DOJ hires a new anti-Microsoft gun

The Justice Department has tapped Philip Beck, a Chicago trial lawyer, to be its new field general in the government’s antitrust battle with Microsoft. The move is a sign that the Bush administration is girding itself to take up the more-than-three-year-old legal fight against the software giant in a new courtroom round.

Separately, Microsoft told a federal appeals court that it might ask the U.S. Supreme Court to review a June 28 ruling. In that ruling, the U.S. Court of Appeals for the District of Columbia Circuit affirmed that Microsoft had illegally maintained a monopoly market share in Intel-compatible PC operating systems. The appeals court vacated a previously ordered breakup of the company and remanded the case to a district court here for further proceedings on a remedy.

Beck, a founding partner at Barlit, Beck, Herman, Palenchar & Scott, will advise the government side and take charge of courtroom proceedings much as did David Boies, who worked for the government on the case until last year.

“Phil Beck is an extraordinarily talented and highly regarded trial attorney,” said Charles James, the Justice Department’s antitrust chief, in a statement. “His extensive litigation experience and ability to deal with complex issues makes him a perfect choice to lead the litigation team as the case moves back to the district court.”

Beck said he was “pleased and honored to be asked to assist the Justice Department.” He declined to comment on the merits of the case or the prospects for a settlement, saying he is just beginning to analyze the case record.

On July 13, the government asked the appellate court to send the case back to the district court immediately. Microsoft asked the appellate court on July 18 to reconsider its ruling that the company had illegally commingled Web browser software code into Windows to stifle competition. The government has until Aug. 3 to respond to Microsoft’s request.

On Friday, Microsoft asked the appeals court not to send the case back to the district court until after the appeals court deals with the company’s July 18 petition and the government’s response to it. The company’s lawyers signaled that Microsoft is considering a petition to the Supreme Court to review the appeals court’s June 28 ruling. Microsoft said Friday that if it decides to petition the high court, it would move to have the appeals court not send the case back to the district court until after the Supreme Court petition is filed.
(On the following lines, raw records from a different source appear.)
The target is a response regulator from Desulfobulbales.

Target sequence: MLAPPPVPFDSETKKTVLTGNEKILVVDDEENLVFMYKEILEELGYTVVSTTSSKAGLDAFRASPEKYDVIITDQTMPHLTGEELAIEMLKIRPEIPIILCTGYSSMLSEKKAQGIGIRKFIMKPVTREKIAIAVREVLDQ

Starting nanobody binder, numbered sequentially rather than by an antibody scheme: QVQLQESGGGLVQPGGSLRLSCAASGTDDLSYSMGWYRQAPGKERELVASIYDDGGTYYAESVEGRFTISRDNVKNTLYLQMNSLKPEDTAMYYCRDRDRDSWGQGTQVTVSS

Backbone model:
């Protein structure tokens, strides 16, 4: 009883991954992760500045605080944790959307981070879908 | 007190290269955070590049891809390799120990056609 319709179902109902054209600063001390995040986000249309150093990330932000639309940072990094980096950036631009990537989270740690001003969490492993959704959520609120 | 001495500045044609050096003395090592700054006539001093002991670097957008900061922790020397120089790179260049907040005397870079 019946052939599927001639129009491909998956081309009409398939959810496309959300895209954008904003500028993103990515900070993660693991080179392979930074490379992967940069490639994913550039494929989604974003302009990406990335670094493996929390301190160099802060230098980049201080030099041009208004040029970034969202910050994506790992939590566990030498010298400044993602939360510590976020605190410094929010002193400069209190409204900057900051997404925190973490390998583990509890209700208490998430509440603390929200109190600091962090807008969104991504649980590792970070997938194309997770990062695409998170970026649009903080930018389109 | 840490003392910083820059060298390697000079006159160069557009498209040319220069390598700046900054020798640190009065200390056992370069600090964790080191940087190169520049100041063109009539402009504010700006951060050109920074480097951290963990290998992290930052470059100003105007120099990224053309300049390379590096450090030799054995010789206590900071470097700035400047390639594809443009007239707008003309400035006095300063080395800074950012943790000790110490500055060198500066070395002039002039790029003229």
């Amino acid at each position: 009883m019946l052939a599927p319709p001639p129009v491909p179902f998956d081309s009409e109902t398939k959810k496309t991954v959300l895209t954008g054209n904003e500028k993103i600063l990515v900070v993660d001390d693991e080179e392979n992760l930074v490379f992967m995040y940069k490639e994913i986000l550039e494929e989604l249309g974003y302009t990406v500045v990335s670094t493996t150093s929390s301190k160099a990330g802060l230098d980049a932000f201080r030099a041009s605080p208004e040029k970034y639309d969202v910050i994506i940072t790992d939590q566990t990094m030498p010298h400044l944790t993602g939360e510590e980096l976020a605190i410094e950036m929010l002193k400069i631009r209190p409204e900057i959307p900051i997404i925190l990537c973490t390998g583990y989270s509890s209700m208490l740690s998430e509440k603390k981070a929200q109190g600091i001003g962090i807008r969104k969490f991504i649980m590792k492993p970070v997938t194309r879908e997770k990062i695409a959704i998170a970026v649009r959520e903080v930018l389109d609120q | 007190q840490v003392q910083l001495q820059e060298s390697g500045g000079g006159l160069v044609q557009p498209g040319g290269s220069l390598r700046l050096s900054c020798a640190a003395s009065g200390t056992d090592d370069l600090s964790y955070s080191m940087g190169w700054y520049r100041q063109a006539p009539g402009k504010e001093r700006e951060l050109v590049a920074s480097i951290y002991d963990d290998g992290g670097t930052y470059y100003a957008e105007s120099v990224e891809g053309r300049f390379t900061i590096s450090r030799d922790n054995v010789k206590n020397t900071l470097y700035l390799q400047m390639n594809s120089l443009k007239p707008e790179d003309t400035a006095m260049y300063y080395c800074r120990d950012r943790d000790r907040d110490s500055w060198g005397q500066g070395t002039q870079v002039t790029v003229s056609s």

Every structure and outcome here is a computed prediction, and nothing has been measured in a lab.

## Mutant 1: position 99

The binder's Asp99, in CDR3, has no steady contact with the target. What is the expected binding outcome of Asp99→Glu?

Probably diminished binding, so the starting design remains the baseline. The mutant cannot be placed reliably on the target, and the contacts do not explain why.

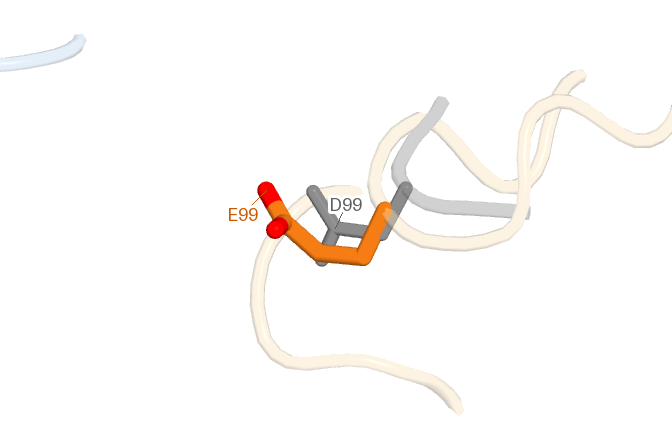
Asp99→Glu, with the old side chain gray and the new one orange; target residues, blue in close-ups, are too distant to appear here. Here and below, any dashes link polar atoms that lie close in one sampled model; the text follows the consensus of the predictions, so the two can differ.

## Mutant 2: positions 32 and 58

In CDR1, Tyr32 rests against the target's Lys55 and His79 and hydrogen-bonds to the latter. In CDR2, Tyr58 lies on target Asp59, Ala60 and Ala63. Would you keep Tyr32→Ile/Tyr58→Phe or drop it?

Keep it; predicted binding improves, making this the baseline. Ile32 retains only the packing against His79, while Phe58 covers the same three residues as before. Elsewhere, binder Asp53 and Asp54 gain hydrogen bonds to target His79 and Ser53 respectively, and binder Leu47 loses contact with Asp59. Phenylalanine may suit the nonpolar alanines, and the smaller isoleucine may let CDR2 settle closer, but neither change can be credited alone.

Both sides have 90 days from the June 28 ruling to ask for a review by the Supreme Court. Microsoft’s recent moves, which are at odds with its declarations of victory after the June 28 ruling, could serve as delaying tactics to pave the way for the upcoming launch of its Windows XP operating system without legal hindrance.

Both Boies and Beck were involved in the historic Florida recount in last year’s U.S. presidential election. Boies represented Al Gore and Beck represented George W. Bush before Florida Circuit Court Judge N. Sanders Sauls.

Beck is also representing the Canadian government in a case against R.J. Reynolds. Beck’s past clients include General Motors, Illinois Bell and Echostar. Beck clerked on the D.C. circuit appeals court in the 1970s.